Records from a data source:

☆ ☆ ☆ ☆

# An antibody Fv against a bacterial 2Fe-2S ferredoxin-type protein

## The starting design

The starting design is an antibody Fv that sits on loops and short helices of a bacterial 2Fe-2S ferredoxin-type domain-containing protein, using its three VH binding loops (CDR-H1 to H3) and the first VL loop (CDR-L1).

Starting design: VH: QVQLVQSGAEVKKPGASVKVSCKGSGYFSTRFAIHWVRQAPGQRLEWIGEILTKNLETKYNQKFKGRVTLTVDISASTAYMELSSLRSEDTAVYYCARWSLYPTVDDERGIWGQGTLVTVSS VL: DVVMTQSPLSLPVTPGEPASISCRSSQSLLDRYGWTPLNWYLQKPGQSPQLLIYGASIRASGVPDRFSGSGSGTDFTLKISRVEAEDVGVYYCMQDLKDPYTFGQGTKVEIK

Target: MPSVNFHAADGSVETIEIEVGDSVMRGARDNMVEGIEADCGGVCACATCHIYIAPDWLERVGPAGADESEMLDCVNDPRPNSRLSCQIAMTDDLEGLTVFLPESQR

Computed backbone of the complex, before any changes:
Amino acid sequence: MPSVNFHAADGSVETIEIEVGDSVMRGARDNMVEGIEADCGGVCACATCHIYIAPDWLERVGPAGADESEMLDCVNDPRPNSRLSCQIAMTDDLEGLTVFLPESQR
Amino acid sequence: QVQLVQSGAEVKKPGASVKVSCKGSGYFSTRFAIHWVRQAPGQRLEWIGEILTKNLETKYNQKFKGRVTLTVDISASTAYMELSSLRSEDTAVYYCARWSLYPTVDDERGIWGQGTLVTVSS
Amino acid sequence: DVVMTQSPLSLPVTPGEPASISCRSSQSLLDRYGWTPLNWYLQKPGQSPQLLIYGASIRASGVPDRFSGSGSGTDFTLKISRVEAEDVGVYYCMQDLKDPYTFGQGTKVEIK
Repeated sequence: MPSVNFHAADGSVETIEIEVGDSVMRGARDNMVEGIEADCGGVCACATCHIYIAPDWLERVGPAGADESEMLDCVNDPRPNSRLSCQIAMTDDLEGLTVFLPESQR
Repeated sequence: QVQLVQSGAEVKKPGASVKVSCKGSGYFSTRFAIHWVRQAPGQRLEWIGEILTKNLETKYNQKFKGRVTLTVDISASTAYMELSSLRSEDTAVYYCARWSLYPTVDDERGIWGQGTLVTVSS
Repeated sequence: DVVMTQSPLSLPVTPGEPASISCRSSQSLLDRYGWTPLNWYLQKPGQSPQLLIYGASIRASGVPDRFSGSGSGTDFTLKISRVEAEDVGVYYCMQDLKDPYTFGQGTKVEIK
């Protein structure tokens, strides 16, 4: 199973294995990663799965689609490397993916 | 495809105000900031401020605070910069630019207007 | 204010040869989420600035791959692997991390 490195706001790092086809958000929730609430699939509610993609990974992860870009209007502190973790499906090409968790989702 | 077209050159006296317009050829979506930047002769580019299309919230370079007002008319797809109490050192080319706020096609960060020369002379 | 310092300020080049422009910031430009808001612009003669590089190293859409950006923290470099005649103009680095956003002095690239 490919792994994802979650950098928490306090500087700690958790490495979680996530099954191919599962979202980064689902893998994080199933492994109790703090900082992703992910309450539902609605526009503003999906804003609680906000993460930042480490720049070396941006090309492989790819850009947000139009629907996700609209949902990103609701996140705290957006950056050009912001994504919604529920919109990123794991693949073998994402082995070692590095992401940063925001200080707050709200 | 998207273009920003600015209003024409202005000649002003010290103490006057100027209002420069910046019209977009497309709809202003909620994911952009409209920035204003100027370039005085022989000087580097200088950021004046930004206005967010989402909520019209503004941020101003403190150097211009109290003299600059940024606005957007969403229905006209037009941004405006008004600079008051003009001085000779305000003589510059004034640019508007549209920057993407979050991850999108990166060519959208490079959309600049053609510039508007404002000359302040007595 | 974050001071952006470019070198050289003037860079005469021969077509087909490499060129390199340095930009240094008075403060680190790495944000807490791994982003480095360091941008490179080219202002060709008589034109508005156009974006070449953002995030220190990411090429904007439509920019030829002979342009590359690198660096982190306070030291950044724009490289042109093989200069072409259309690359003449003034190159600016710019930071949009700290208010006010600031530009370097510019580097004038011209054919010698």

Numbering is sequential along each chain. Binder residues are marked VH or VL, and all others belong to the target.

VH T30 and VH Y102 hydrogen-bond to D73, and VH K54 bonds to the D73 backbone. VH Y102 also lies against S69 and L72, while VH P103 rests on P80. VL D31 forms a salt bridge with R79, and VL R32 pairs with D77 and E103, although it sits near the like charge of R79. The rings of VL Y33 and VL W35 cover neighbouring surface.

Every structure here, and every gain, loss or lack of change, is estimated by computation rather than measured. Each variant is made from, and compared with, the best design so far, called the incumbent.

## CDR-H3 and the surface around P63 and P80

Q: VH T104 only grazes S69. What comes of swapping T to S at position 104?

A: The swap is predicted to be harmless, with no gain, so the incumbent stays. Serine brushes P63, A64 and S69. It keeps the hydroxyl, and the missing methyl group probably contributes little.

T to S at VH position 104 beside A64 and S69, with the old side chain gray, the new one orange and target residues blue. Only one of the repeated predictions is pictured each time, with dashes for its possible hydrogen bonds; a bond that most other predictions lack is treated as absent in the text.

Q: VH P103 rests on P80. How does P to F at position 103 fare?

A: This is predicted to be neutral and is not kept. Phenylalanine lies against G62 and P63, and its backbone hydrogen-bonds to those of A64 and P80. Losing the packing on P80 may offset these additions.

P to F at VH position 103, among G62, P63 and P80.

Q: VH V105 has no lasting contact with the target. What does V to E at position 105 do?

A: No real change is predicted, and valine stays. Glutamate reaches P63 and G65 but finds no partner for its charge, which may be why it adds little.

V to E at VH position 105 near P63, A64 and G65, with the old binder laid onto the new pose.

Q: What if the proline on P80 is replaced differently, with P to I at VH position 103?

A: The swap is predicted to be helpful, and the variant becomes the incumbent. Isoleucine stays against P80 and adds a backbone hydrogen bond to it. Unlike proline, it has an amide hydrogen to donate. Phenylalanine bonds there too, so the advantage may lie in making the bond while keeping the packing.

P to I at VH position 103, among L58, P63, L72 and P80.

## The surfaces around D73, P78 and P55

☆ ☆ ☆ ☆

» Work task
Type out the entries once more, precisely.

» Output of the task
# An antibody Fv against a bacterial 2Fe-2S ferredoxin-type protein

## The starting design

The starting design is an antibody Fv that sits on loops and short helices of a bacterial 2Fe-2S ferredoxin-type domain-containing protein, using its three VH binding loops (CDR-H1 to H3) and the first VL loop (CDR-L1).

Starting design: VH: QVQLVQSGAEVKKPGASVKVSCKGSGYFSTRFAIHWVRQAPGQRLEWIGEILTKNLETKYNQKFKGRVTLTVDISASTAYMELSSLRSEDTAVYYCARWSLYPTVDDERGIWGQGTLVTVSS VL: DVVMTQSPLSLPVTPGEPASISCRSSQSLLDRYGWTPLNWYLQKPGQSPQLLIYGASIRASGVPDRFSGSGSGTDFTLKISRVEAEDVGVYYCMQDLKDPYTFGQGTKVEIK

Target: MPSVNFHAADGSVETIEIEVGDSVMRGARDNMVEGIEADCGGVCACATCHIYIAPDWLERVGPAGADESEMLDCVNDPRPNSRLSCQIAMTDDLEGLTVFLPESQR

Computed backbone of the complex, before any changes:
Amino acid sequence: MPSVNFHAADGSVETIEIEVGDSVMRGARDNMVEGIEADCGGVCACATCHIYIAPDWLERVGPAGADESEMLDCVNDPRPNSRLSCQIAMTDDLEGLTVFLPESQR
Amino acid sequence: QVQLVQSGAEVKKPGASVKVSCKGSGYFSTRFAIHWVRQAPGQRLEWIGEILTKNLETKYNQKFKGRVTLTVDISASTAYMELSSLRSEDTAVYYCARWSLYPTVDDERGIWGQGTLVTVSS
Amino acid sequence: DVVMTQSPLSLPVTPGEPASISCRSSQSLLDRYGWTPLNWYLQKPGQSPQLLIYGASIRASGVPDRFSGSGSGTDFTLKISRVEAEDVGVYYCMQDLKDPYTFGQGTKVEIK
Repeated sequence: MPSVNFHAADGSVETIEIEVGDSVMRGARDNMVEGIEADCGGVCACATCHIYIAPDWLERVGPAGADESEMLDCVNDPRPNSRLSCQIAMTDDLEGLTVFLPESQR
Repeated sequence: QVQLVQSGAEVKKPGASVKVSCKGSGYFSTRFAIHWVRQAPGQRLEWIGEILTKNLETKYNQKFKGRVTLTVDISASTAYMELSSLRSEDTAVYYCARWSLYPTVDDERGIWGQGTLVTVSS
Repeated sequence: DVVMTQSPLSLPVTPGEPASISCRSSQSLLDRYGWTPLNWYLQKPGQSPQLLIYGASIRASGVPDRFSGSGSGTDFTLKISRVEAEDVGVYYCMQDLKDPYTFGQGTKVEIK
């Protein structure tokens, strides 16, 4: 199973294995990663799965689609490397993916 | 495809105000900031401020605070910069630019207007 | 204010040869989420600035791959692997991390 490195706001790092086809958000929730609430699939509610993609990974992860870009209007502190973790499906090409968790989702 | 077209050159006296317009050829979506930047002769580019299309919230370079007002008319797809109490050192080319706020096609960060020369002379 | 310092300020080049422009910031430009808001612009003669590089190293859409950006923290470099005649103009680095956003002095690239 490919792994994802979650950098928490306090500087700690958790490495979680996530099954191919599962979202980064689902893998994080199933492994109790703090900082992703992910309450539902609605526009503003999906804003609680906000993460930042480490720049070396941006090309492989790819850009947000139009629907996700609209949902990103609701996140705290957006950056050009912001994504919604529920919109990123794991693949073998994402082995070692590095992401940063925001200080707050709200 | 998207273009920003600015209003024409202005000649002003010290103490006057100027209002420069910046019209977009497309709809202003909620994911952009409209920035204003100027370039005085022989000087580097200088950021004046930004206005967010989402909520019209503004941020101003403190150097211009109290003299600059940024606005957007969403229905006209037009941004405006008004600079008051003009001085000779305000003589510059004034640019508007549209920057993407979050991850999108990166060519959208490079959309600049053609510039508007404002000359302040007595 | 974050001071952006470019070198050289003037860079005469021969077509087909490499060129390199340095930009240094008075403060680190790495944000807490791994982003480095360091941008490179080219202002060709008589034109508005156009974006070449953002995030220190990411090429904007439509920019030829002979342009590359690198660096982190306070030291950044724009490289042109093989200069072409259309690359003449003034190159600016710019930071949009700290208010006010600031530009370097510019580097004038011209054919010698």

Numbering is sequential along each chain. Binder residues are marked VH or VL, and all others belong to the target.

VH T30 and VH Y102 hydrogen-bond to D73, and VH K54 bonds to the D73 backbone. VH Y102 also lies against S69 and L72, while VH P103 rests on P80. VL D31 forms a salt bridge with R79, and VL R32 pairs with D77 and E103, although it sits near the like charge of R79. The rings of VL Y33 and VL W35 cover neighbouring surface.

Every structure here, and every gain, loss or lack of change, is estimated by computation rather than measured. Each variant is made from, and compared with, the best design so far, called the incumbent.

## CDR-H3 and the surface around P63 and P80

Q: VH T104 only grazes S69. What comes of swapping T to S at position 104?

A: The swap is predicted to be harmless, with no gain, so the incumbent stays. Serine brushes P63, A64 and S69. It keeps the hydroxyl, and the missing methyl group probably contributes little.

T to S at VH position 104 beside A64 and S69, with the old side chain gray, the new one orange and target residues blue. Only one of the repeated predictions is pictured each time, with dashes for its possible hydrogen bonds; a bond that most other predictions lack is treated as absent in the text.

Q: VH P103 rests on P80. How does P to F at position 103 fare?

A: This is predicted to be neutral and is not kept. Phenylalanine lies against G62 and P63, and its backbone hydrogen-bonds to those of A64 and P80. Losing the packing on P80 may offset these additions.

P to F at VH position 103, among G62, P63 and P80.

Q: VH V105 has no lasting contact with the target. What does V to E at position 105 do?

A: No real change is predicted, and valine stays. Glutamate reaches P63 and G65 but finds no partner for its charge, which may be why it adds little.

V to E at VH position 105 near P63, A64 and G65, with the old binder laid onto the new pose.

Q: What if the proline on P80 is replaced differently, with P to I at VH position 103?

A: The swap is predicted to be helpful, and the variant becomes the incumbent. Isoleucine stays against P80 and adds a backbone hydrogen bond to it. Unlike proline, it has an amide hydrogen to donate. Phenylalanine bonds there too, so the advantage may lie in making the bond while keeping the packing.

P to I at VH position 103, among L58, P63, L72 and P80.

## The surfaces around D73, P78 and P55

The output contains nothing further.